##### SOURCE MATERIAL

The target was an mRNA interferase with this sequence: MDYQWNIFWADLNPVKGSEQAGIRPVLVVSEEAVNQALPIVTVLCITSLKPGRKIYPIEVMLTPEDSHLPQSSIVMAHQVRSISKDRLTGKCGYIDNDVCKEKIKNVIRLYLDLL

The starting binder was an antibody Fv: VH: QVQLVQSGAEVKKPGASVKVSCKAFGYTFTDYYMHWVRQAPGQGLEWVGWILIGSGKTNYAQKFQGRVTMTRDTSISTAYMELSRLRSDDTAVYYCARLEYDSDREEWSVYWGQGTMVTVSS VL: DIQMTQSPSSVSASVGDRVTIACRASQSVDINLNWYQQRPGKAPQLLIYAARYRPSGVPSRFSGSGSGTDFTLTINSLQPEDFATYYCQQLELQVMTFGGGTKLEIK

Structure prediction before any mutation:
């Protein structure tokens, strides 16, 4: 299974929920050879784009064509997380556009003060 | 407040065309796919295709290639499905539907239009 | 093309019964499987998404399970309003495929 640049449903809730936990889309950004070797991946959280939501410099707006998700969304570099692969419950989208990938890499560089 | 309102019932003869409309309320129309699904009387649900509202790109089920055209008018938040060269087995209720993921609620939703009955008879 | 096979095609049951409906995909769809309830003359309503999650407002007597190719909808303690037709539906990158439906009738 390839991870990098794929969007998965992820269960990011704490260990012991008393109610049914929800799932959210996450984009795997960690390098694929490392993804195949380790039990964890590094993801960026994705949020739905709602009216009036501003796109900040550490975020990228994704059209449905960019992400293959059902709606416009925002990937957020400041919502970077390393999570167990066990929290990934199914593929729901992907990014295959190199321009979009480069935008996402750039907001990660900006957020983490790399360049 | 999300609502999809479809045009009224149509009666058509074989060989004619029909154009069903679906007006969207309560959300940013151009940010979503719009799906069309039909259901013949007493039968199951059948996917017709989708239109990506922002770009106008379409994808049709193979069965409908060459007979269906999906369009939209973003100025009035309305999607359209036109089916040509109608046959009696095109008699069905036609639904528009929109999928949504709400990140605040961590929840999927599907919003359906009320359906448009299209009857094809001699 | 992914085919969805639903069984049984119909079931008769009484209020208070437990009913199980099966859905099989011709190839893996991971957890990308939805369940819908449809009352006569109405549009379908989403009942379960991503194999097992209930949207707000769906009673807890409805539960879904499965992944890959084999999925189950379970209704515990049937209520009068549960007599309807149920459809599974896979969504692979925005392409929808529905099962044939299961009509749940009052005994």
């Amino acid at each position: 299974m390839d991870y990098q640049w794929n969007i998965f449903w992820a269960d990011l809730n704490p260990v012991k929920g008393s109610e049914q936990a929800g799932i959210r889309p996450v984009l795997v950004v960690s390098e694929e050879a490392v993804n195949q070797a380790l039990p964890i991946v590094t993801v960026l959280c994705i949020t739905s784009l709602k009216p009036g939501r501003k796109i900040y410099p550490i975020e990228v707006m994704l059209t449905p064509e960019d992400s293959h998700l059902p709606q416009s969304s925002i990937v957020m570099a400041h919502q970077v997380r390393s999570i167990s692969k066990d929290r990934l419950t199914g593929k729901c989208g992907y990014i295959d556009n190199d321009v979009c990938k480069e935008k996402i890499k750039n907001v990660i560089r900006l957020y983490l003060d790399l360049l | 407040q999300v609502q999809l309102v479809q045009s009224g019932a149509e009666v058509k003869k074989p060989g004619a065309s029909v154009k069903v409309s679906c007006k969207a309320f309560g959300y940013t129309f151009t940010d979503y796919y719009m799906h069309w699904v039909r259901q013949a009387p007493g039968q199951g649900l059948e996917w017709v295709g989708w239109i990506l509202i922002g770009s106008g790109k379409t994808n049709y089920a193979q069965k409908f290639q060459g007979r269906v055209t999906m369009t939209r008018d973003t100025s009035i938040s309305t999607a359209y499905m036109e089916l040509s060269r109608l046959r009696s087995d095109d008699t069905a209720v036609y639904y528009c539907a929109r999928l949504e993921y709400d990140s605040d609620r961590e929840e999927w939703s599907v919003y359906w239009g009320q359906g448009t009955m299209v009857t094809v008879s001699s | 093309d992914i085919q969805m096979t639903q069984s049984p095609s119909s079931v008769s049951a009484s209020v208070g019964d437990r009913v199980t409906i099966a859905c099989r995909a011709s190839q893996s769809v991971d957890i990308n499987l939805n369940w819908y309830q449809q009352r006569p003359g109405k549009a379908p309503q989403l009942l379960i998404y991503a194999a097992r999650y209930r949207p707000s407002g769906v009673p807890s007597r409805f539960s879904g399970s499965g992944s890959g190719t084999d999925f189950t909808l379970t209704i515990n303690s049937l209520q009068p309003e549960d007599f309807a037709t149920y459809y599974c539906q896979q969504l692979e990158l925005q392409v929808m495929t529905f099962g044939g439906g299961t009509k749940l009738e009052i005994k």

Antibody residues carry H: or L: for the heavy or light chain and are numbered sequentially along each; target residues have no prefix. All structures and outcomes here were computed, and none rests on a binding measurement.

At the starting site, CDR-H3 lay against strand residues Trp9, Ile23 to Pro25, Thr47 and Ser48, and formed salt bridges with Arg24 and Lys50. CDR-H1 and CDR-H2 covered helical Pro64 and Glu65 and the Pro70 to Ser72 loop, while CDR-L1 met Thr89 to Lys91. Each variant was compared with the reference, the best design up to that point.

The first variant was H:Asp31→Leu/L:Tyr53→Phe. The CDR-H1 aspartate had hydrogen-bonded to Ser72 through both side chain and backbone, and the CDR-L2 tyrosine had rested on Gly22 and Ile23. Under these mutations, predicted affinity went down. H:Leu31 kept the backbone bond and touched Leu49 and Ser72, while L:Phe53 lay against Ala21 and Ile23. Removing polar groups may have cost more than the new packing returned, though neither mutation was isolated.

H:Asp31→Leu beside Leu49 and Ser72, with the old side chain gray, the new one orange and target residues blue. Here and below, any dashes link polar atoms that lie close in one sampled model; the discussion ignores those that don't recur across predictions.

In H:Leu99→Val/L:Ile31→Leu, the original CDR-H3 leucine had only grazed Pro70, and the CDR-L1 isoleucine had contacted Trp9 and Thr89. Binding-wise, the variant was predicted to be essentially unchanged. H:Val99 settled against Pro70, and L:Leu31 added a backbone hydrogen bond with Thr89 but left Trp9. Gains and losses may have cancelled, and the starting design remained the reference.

##########

HOW TO COMPLETE THIS TASK |
Above are the lines; repeat exactly the ones from the line containing "The first variant" down to the line containing "H:Asp31→Leu beside Leu49", both inclusive.

RESPONSE FOR THIS EXERCISE |
The first variant was H:Asp31→Leu/L:Tyr53→Phe. The CDR-H1 aspartate had hydrogen-bonded to Ser72 through both side chain and backbone, and the CDR-L2 tyrosine had rested on Gly22 and Ile23. Under these mutations, predicted affinity went down. H:Leu31 kept the backbone bond and touched Leu49 and Ser72, while L:Phe53 lay against Ala21 and Ile23. Removing polar groups may have cost more than the new packing returned, though neither mutation was isolated.

H:Asp31→Leu beside Leu49 and Ser72, with the old side chain gray, the new one orange and target residues blue. Here and below, any dashes link polar atoms that lie close in one sampled model; the discussion ignores those that don't recur across predictions.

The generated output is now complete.